The tiger is the largest and most eye-catching of the big cats. They can grow up to 3.9 meters in length and weigh over 300 kg. Tigers have a lifespan up to 26 years, although all six subspecies (Bengal, Siberian, Sumatran, Malayan, Indochinese and South China tigers) are endangered, with a total population of less than 4,000. The Bengal tiger is the most common and the Siberian is the largest.
The Madagascan sunset moth is a uniquely colorful lepidopteran that is sought after by collectors. Its often asymmetrical pattern of colors is caused by the optical interference and scattering of light by curved, partially reflective scales on the moth's wings (see video below).
Sunset moths have a wingspan up to 11 cm and are often mistaken for butterflies due to their color, tails, and habit of resting with their wings vertical. Their bright aposematic colors warn predators of their toxicity.
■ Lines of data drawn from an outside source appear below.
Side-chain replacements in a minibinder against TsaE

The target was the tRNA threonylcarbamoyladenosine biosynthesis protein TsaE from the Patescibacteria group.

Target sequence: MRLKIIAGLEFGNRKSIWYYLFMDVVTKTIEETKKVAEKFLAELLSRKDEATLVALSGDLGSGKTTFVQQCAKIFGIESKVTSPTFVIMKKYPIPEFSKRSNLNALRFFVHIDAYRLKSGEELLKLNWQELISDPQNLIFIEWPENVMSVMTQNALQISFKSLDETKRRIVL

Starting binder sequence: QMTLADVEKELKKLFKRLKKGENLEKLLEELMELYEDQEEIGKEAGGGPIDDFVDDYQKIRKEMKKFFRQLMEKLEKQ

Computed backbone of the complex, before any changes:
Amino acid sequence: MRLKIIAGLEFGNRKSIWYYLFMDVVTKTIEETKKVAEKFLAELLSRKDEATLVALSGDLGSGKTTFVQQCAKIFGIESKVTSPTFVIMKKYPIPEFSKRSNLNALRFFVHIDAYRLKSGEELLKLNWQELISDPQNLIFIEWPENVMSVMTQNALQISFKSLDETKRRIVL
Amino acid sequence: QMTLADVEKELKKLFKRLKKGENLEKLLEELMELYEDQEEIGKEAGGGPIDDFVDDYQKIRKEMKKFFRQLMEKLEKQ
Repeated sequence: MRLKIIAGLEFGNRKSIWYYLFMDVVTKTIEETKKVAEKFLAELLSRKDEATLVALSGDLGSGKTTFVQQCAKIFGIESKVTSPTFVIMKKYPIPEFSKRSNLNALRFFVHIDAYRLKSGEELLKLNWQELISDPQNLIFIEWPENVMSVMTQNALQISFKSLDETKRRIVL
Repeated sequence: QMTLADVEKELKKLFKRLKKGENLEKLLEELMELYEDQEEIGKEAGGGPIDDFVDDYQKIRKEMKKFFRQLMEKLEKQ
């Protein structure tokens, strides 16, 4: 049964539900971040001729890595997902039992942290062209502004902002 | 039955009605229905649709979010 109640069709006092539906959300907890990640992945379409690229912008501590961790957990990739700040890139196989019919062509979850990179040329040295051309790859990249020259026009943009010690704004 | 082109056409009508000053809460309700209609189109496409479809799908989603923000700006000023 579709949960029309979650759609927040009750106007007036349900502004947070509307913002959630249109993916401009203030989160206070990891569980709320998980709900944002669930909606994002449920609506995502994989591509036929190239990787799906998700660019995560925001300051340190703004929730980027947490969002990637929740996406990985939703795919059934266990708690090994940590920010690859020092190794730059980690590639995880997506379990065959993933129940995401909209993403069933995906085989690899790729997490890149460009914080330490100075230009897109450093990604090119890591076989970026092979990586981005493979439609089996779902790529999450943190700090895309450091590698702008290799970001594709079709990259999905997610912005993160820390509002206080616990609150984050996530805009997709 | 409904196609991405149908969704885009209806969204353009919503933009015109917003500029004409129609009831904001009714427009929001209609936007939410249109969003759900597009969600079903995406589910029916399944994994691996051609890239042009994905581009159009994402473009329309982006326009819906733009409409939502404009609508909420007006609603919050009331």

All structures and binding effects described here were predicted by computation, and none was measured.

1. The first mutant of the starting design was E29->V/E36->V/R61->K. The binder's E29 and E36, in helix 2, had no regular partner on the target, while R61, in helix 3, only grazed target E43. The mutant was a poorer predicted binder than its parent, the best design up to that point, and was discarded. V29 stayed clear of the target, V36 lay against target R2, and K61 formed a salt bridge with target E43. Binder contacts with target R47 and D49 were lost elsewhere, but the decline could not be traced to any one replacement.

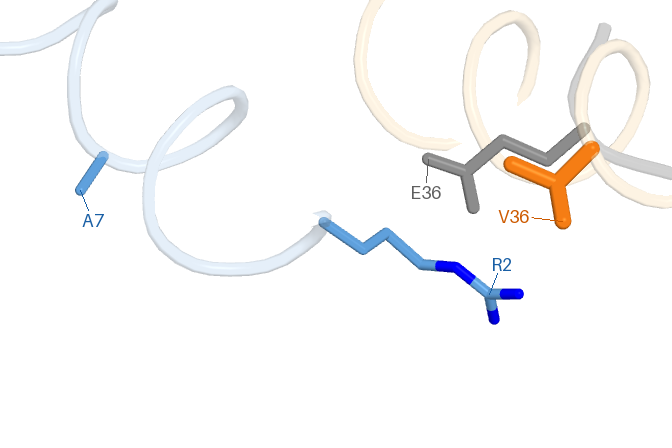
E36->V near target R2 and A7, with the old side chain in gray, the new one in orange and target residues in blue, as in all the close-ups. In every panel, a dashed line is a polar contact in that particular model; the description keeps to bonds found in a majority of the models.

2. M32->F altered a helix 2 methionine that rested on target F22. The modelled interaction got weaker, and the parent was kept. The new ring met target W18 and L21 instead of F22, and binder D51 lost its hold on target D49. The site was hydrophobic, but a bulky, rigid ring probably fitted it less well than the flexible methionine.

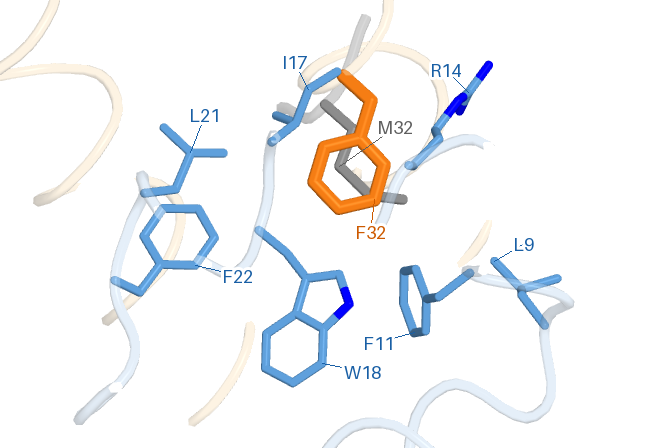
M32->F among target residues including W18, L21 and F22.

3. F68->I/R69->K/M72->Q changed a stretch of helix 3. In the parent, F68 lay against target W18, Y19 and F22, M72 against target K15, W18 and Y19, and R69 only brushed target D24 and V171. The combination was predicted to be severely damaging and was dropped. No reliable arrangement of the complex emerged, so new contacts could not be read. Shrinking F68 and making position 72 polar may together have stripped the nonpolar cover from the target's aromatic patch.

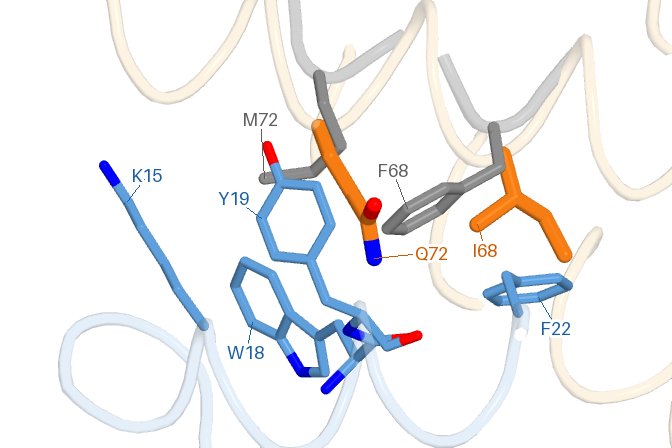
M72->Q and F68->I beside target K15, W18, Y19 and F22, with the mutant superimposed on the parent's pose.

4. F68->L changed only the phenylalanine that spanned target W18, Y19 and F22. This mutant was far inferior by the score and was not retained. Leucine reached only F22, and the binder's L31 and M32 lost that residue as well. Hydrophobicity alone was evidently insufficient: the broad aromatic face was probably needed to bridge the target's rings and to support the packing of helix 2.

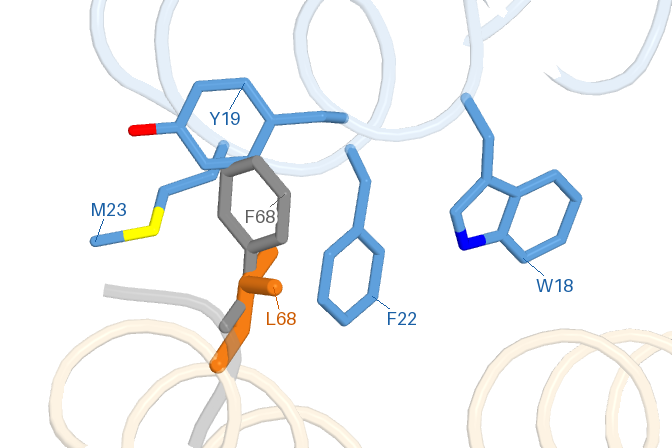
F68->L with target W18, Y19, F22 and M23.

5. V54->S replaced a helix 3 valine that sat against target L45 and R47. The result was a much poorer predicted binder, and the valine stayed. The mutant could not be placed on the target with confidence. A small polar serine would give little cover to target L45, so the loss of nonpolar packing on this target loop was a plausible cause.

In contrast, the moth's chrysalis looks like a covered corpse and the Malagasy people believe the emergent moth represents the risen soul of their dead ancestors.
The swallow-tailed hummingbird lives in east and central South America. It prefers semi-open areas, sparse woodland, coastal regions, and gardens, but it will avoid dense rainforest. It has a long forked tail that comprises half of the bird's 16 cm length.
The candy crab (Hoplophrys) is unique because it belongs to a monotypic genus, which means it has no closely related species. This crab grows to 2 cm in length and can camouflage itself in bright colors to match the coral that forms its habitat. As well as red, the crab can turn white, yellow, and pink. It lives in the Indian and Pacific Oceans.
The caracal gets its name from the Turkish words kara kulak, meaning "black ear." It has a number of adaptations that allow it to live in a diverse range of habitats. These include its long, tufted, and highly flexible ears that help it hear the smallest of sounds, and powerful hind legs that allow it to leap several meters into the air to catch birds.
Zanzibar Red Colobus
The Zanzibar Red Colobus is a monkey that lives only on Zanzibar, an island off the coast of Tanzania, East Africa. They are an endangered species with no more than 3000 left in the wild. The people of Zanzibar hold negative views of the animal and call them `poison monkey' because of their unusual smell.
The mandarin fish swims in the south-west Pacific Ocean close to Australia, Taiwan, and the Philippines. Its array of color resembles the robes worn by an Imperial Chinese mandarin (a high-ranking bureaucrat) and the blue color comes from a cellular pigment that is unique to the species.